Но я словно наяву видел ее под ним, ее вздымающиеся груди и округлые бедра. Вспомнил долгие дни тоски по нему, свои руки, обнимающие вместо него пустоту – так изголодавшаяся птица клюет сухую бесплодную землю.

– Патрокл?

– Ты сделал это зря.

Он вздрогнул от пустоты в моем голосе. Но как еще мог мой голос звучать?

– О чем ты?

– Твоя мать не сказала мне, где ты. Это сделал Пелей.

Его лицо побелело, будто вся кровь от него отхлынула. – Она тебе не сказала?

– Нет. Ты что, и вправду надеялся, что скажет? – голос мой прозвучал резче, чем я хотел.

– Да, – прошептал он.

Я мог привести тысячу доводов, чтоб развеять его наивность. Он всегда был слишком доверчив; ему за всю жизнь не приходилось опасаться или подозревать. До того, как началась наша дружба, я его за это почти ненавидел, и какие-то искры этой ненависти еще тлели во мне, и сейчас пытались разгореться. Любой другой на его месте сразу понял бы, что Фетида просто добивается своего. Как он мог быть таким глупцом? Злобные слова готовы были слететь с моих уст.

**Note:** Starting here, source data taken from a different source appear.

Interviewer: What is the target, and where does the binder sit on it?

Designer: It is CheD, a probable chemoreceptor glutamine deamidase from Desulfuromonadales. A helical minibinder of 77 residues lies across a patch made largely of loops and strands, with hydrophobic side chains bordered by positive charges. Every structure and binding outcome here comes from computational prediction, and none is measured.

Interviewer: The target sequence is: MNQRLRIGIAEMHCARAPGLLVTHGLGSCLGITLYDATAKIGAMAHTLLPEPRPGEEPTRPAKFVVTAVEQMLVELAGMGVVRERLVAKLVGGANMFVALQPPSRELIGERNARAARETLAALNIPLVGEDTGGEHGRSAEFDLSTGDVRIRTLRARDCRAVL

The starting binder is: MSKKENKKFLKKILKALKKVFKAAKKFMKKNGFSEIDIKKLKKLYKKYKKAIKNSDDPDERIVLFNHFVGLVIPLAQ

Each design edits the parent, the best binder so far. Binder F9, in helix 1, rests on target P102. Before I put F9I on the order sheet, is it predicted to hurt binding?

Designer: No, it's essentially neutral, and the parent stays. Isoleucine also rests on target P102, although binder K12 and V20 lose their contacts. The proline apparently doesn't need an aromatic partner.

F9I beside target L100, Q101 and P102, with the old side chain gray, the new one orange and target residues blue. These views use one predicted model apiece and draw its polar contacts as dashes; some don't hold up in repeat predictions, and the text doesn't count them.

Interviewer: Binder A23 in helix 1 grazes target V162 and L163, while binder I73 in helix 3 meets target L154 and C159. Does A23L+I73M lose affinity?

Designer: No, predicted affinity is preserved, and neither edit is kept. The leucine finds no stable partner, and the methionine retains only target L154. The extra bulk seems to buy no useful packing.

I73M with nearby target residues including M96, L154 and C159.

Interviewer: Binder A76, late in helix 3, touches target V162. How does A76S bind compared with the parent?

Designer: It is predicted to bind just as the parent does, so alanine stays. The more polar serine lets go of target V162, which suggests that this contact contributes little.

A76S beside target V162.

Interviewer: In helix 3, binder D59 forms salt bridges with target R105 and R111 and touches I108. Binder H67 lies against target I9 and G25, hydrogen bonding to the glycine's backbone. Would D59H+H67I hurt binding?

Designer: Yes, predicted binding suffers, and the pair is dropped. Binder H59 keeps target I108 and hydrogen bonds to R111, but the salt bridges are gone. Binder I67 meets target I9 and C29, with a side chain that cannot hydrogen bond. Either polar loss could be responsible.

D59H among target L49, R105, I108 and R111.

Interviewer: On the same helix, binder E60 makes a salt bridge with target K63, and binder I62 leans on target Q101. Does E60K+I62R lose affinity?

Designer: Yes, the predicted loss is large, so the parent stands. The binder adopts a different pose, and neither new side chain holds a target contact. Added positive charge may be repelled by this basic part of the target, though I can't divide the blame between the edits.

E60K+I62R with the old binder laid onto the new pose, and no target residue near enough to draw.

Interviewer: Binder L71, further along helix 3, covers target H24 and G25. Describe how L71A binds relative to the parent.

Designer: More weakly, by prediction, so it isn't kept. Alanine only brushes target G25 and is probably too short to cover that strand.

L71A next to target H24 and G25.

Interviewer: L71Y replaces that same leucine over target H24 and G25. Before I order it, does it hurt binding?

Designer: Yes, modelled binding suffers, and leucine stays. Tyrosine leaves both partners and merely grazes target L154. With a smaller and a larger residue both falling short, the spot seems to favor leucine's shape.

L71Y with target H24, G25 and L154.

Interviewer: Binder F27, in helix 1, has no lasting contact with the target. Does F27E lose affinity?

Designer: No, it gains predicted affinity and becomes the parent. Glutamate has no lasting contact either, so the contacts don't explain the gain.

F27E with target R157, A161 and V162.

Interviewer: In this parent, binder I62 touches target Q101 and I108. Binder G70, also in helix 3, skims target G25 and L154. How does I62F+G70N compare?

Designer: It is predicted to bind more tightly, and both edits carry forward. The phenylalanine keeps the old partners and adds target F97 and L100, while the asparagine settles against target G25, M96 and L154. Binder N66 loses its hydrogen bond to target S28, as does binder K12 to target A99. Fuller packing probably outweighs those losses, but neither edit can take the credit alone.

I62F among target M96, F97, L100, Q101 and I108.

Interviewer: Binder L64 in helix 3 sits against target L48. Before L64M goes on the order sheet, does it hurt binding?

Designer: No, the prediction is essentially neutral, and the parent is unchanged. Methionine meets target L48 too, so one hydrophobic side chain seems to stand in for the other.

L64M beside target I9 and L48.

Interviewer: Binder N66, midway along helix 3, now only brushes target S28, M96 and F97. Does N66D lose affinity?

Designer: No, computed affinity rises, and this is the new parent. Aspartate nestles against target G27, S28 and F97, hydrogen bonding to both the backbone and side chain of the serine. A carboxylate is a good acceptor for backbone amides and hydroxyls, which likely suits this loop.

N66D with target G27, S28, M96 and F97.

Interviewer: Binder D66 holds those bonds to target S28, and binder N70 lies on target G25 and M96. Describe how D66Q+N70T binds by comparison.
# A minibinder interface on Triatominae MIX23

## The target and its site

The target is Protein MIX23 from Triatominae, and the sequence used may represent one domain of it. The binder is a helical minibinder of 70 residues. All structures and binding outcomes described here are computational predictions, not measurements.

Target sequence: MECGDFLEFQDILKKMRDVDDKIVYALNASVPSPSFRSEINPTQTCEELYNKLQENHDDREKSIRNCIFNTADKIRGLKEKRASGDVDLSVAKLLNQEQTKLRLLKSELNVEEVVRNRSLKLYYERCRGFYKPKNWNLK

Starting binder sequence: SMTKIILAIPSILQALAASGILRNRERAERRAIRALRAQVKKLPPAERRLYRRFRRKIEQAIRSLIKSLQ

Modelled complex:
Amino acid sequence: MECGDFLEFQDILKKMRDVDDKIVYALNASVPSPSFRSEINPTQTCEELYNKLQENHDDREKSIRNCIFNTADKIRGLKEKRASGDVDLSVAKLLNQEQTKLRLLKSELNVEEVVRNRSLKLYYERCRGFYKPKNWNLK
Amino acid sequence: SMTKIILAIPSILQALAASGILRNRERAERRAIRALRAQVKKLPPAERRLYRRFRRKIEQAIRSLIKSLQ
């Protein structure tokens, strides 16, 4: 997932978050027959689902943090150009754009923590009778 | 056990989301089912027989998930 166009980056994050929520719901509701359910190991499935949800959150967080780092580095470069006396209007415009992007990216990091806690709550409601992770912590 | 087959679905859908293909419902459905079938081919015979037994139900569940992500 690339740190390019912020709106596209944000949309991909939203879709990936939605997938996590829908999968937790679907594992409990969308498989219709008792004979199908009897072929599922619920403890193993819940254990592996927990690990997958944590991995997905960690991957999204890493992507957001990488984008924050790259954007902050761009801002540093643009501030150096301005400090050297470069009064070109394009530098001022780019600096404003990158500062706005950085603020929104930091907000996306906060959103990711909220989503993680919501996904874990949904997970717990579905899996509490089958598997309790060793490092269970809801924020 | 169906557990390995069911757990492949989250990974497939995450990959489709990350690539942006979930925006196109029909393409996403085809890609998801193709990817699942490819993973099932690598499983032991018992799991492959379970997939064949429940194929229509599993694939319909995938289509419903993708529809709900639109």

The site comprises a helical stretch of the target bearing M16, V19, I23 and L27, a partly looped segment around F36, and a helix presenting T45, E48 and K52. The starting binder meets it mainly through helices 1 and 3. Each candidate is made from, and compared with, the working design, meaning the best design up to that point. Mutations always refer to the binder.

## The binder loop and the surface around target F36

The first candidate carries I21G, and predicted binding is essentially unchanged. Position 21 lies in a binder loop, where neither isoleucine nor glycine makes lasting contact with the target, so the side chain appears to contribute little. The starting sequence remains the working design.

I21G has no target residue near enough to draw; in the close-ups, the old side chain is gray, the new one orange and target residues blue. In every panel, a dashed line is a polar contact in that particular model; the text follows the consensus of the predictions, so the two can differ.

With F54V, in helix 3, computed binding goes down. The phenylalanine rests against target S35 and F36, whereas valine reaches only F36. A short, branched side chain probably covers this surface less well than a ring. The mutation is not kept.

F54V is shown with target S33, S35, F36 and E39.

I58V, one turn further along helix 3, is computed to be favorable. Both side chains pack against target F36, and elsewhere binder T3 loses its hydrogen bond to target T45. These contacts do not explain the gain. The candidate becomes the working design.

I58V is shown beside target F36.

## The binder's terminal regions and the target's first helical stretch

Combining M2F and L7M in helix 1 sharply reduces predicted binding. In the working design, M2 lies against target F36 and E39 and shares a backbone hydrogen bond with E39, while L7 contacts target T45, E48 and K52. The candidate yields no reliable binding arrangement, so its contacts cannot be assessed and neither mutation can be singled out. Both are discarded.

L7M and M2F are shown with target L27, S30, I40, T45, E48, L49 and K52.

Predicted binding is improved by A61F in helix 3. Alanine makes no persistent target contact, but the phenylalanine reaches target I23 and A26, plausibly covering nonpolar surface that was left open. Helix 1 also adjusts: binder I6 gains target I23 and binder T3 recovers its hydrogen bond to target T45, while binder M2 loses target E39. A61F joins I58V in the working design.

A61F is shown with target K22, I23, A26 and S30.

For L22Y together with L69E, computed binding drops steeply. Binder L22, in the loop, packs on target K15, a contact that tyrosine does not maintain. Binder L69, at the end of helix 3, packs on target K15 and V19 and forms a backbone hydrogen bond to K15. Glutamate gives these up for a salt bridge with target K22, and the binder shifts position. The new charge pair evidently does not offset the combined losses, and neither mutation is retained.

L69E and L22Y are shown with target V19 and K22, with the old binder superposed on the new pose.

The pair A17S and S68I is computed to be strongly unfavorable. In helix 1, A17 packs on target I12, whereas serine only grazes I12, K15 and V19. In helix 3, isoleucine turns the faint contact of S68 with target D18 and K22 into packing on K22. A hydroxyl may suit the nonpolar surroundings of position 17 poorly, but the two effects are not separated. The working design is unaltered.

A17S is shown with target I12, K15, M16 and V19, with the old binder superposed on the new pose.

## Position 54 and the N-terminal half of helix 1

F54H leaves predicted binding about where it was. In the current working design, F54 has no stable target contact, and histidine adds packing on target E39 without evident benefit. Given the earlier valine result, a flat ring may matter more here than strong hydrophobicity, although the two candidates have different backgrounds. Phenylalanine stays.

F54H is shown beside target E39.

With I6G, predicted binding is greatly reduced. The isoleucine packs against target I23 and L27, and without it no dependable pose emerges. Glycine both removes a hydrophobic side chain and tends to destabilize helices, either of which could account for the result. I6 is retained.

Я уж было собрался произнести их – и не смог. Его щеки пылали от стыда, а под глазами залегли темные круги. Доверие было его частью, так же как его руки или его волшебные ноги. И как бы мне ни было больно, я любой ценой желал бы удержать его от того, чтобы стать таким же опасливым и недоверчивым, как мы все.

Он продолжал смотреть мне в лицо, будто жрец, пытающийся прочитать предзнаменования. Я видел, как на лбу его появилась легенькая складка, знак высшей сосредоточенности.

Что-то содрогнулось во мне, будто треснула по весне ледяная корка Апиданоса. Я же видел, как он смотрел на Деидамию – вернее, как он ее не видел. Такой же взгляд, как и на мальчишек во Фтии, незамечающий, не видящий. И ни единого раза он так не посмотрел на меня.

– Прости меня, – снова сказал он. – Я не хотел. Это было ради тебя. Мне это… мне не понравилось.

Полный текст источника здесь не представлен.